Ethiopia has ambitious plans to transition towards a green economy. Meet Dawit Woubishet Mulatu, a researcher at the Environment and Climate Research Center (ECRC), EfD Ethiopia. He spoke with us about Ethiopia’s Climate Resilient Green Economy initiative (CRGE).
What are the top environmental and development issues in Ethiopia?
One of the major issues is the energy crisis and the associated risks with rising demands. You see this with discussions around the Grand Ethiopian Renaissance Dam (GERD) under construction near the border with Sudan. How do we manage the landscape when many of the waterways are trans-boundary, especially with the potential for soil erosion and flooding?
Disaster risk is currently the top concern there. More than 300,000 people are affected by waters and floods. But if you manage your forest and landscape effectively, you can reduce this kind of risk while at the same time maintaining water availability. Tree planting can play a role in managing the landscape. The government has initiated an effort to plant billions of trees. That indicates that watershed management is one of the main issues in Ethiopia.
There is also an initiative by the government to expand the types of agriculture in that area and do some forest and landscape restoration. You can diversify by having fruit or other cash crops for production in that area, rather than only producing cereals and waiting for the rainy season. That is better for the environment and provides more security for the farmers.

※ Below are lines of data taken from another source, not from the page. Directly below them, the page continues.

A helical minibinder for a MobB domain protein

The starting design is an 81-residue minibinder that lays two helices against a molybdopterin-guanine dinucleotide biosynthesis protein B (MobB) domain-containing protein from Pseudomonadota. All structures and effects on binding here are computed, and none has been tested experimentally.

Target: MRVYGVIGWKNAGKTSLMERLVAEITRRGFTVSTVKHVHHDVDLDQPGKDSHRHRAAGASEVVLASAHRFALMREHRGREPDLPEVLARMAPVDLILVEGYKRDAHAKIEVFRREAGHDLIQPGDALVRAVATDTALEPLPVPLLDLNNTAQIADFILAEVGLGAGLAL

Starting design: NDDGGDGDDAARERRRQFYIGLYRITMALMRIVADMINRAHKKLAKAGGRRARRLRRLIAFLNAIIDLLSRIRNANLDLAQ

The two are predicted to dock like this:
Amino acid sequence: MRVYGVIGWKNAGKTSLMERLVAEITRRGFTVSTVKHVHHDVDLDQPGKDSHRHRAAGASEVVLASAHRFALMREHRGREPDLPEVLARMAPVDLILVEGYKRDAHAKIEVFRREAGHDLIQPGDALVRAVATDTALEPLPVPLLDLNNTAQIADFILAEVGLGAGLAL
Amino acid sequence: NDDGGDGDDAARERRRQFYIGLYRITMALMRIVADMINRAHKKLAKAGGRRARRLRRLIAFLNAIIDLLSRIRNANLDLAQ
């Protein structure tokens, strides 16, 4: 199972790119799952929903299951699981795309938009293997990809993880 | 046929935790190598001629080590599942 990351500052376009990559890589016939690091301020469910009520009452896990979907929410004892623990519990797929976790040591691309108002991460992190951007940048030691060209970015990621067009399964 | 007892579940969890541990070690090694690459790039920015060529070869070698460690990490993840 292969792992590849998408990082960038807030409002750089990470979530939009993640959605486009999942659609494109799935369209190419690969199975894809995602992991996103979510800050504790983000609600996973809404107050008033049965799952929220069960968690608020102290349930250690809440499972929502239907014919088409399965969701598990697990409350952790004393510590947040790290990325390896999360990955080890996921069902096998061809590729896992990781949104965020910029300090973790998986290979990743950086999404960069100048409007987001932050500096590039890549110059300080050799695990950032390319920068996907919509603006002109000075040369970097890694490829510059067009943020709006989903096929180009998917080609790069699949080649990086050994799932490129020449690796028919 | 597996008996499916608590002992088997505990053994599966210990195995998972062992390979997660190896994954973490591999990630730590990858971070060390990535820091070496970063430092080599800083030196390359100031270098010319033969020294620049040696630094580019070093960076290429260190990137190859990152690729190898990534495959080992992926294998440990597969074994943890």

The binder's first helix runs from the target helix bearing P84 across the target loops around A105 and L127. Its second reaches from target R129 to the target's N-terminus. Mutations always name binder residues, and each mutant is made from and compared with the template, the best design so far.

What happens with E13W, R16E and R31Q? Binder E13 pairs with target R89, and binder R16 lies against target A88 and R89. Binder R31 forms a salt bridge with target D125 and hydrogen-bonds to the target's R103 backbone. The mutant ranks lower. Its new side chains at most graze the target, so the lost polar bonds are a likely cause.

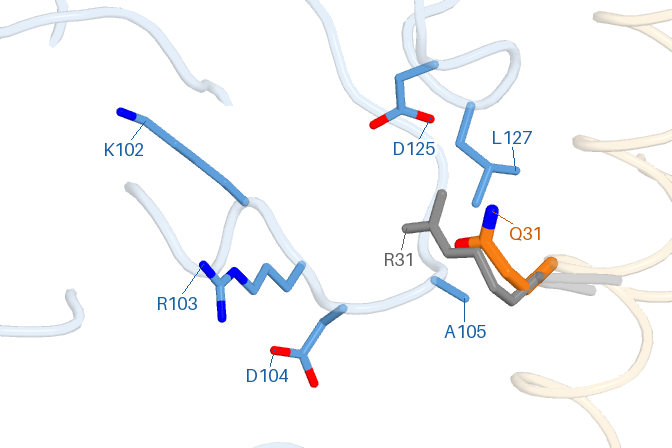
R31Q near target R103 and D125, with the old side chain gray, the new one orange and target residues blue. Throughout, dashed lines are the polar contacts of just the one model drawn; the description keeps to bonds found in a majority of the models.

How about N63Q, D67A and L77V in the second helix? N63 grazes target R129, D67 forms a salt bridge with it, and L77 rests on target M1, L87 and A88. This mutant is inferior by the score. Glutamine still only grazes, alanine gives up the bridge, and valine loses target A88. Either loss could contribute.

What is the Ethiopian government doing to green its economy?After the Copenhagen Climate Conference in 2009, the Ethiopian government developed a Climate Resilience and Green Economy (CRGE) strategy. The idea is to reduce carbon emissions from our baseline of more than 400 million tons of carbon. The government identified strategic sectors like industry, agriculture, forest, livestock, and urban areas for intervention, with the goal of being on par with middle-income countries by 2025 and based on carbon-neutral growth.
When Ethiopia developed this strategy in 2011, there were conditional and unconditional issues because everybody expected some support from the developed countries. Some of the targets were framed in a conditional sense, depending on getting the financial support.

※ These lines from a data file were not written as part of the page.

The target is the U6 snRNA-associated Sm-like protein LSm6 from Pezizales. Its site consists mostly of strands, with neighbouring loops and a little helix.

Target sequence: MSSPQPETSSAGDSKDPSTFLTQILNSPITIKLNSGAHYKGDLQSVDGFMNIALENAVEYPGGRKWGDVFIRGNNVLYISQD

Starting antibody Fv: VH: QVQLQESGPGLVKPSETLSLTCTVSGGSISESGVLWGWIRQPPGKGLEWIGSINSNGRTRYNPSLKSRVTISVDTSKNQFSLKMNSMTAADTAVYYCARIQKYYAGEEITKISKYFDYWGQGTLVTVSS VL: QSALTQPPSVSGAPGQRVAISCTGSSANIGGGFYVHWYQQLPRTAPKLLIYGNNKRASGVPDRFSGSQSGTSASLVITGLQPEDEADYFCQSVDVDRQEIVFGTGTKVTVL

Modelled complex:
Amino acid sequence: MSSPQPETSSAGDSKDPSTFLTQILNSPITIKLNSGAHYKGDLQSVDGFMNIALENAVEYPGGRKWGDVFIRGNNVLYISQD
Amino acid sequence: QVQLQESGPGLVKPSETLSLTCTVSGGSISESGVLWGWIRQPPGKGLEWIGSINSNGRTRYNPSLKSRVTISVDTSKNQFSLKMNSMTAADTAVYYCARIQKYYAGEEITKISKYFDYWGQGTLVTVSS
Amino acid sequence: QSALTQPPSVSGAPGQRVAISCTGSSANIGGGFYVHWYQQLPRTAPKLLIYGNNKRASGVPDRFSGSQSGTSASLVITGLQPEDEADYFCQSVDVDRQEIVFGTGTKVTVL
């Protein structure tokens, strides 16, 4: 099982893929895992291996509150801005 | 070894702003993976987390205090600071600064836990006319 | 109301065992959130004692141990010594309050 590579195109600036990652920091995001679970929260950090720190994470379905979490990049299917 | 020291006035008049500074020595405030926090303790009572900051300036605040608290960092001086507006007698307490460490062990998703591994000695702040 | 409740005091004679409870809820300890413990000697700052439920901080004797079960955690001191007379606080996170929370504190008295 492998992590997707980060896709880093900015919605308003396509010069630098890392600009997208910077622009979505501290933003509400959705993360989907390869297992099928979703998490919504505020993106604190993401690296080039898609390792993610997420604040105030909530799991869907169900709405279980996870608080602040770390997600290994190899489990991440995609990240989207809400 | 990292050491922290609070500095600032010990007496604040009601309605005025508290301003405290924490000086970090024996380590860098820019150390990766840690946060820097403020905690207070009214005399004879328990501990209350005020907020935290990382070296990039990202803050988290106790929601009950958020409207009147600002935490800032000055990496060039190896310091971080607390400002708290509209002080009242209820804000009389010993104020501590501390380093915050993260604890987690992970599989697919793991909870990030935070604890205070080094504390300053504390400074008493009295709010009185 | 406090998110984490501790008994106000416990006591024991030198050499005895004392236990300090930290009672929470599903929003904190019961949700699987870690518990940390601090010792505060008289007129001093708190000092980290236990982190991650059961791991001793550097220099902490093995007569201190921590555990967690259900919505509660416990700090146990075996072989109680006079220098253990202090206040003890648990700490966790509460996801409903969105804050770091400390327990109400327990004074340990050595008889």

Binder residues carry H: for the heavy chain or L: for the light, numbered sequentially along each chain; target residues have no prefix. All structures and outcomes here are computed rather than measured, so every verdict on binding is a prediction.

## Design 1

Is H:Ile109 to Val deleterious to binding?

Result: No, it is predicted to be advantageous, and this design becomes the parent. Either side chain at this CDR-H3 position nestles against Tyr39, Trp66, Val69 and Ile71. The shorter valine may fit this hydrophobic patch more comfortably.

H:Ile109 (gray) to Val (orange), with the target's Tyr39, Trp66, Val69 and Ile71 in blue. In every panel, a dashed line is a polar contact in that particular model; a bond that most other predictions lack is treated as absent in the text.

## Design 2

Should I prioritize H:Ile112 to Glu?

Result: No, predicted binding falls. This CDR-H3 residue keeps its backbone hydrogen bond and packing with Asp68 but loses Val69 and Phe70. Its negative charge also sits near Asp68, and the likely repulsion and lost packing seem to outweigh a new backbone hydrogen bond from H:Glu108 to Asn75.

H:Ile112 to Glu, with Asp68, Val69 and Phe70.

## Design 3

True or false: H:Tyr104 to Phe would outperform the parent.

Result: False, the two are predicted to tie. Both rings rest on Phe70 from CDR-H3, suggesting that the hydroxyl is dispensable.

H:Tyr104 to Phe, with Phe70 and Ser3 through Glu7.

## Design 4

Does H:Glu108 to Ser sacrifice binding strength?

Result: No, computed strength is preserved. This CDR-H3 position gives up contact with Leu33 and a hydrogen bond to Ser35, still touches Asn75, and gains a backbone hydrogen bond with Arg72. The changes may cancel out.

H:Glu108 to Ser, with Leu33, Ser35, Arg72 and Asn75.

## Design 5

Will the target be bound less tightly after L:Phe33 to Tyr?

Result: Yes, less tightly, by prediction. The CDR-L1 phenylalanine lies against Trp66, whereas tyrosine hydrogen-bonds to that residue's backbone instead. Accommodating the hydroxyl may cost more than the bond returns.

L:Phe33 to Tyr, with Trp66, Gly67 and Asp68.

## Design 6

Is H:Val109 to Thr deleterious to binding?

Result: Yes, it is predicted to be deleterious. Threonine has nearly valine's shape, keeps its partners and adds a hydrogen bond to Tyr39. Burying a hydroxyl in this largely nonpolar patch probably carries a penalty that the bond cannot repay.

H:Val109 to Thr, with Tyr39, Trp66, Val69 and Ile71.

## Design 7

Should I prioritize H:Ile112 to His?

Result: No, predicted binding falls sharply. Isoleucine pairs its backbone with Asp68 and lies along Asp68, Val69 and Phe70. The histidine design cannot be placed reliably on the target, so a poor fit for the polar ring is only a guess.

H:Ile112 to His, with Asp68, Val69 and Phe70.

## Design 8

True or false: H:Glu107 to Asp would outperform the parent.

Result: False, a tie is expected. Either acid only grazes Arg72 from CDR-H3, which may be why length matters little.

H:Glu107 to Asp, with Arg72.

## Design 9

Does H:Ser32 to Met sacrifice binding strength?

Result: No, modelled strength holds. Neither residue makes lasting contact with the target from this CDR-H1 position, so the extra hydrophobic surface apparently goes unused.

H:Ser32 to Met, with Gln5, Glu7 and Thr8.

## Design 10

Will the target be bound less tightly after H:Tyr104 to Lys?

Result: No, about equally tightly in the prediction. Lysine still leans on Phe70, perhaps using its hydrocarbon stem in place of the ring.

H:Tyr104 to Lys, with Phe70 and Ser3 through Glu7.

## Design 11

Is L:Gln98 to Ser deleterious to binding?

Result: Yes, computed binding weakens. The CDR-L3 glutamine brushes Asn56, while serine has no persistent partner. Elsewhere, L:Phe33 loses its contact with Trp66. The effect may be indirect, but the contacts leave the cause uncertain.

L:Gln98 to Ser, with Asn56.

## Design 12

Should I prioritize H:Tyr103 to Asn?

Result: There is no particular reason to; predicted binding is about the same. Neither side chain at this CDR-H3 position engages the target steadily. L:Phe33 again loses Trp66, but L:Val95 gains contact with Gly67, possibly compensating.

Some of these plans are not cheap and, after the financial crisis, many of the developed countries started looking internally because they were challenged economically. Consequently, we're not progressing a lot on some of the aspects, but there has indeed been some significant progress.
What are some of the achievements?
Transportation is one. Addis Ababa has introduced a light railway transit for commuters. That will contribute a bit to emission reduction. Also last year, a railway connection to Djibouti was completed, which is very important because Ethiopia is a land-locked country. You can imagine the amount of emissions from all the big lorries bringing goods from the Djibouti port to Ethiopia. So, switching to rail, which is usually electric, will have big benefits in terms of emission reductions.
Also, the forest sector development program, which I mentioned before will have big benefits in terms of carbon sequestration.
In the livestock sector as well, there is an initiative to intensify some of the farming activities. Ethiopia is a very big exporter of live animals to the Middle East. The emissions from the livestock sector will only rise unless we manage our livestock resources better.
How is EfD providing input to the CRGE and Ethiopia’s climate commitments?
Last year the Ethiopian Environmental Forest and Environment Commission requested that the World Bank assess the implementation of the CRGE. This year, all countries can revise their Nationally Determined Contribution (NDC), i.e., their plan for reducing climate emissions, and then submit it. When the updated Ethiopian CRGE strategy is submitted, Ethiopia will submit the NDC after the parties' agreement. The Environment Commission is working closely with the World Bank to revise the Ethiopian NDC and submit it to the UNFCCC. I'm working for the World Bank on this, and I'm also coordinating the World Bank team and the Commission. The government is very interested in getting input and technical advice.
One of the pieces of feedback we’re providing is that the current NDC gives very generic and technical advice. It needs to be elaborated on and with more detail on some of the components. There is a technical team looking at re-estimating emissions scenarios with updated information on emissions, including some of the developments I mentioned: railway transit, energy production, the forest issue, livestock intensification. All these things affect the emissions trajectories, so we need new estimates.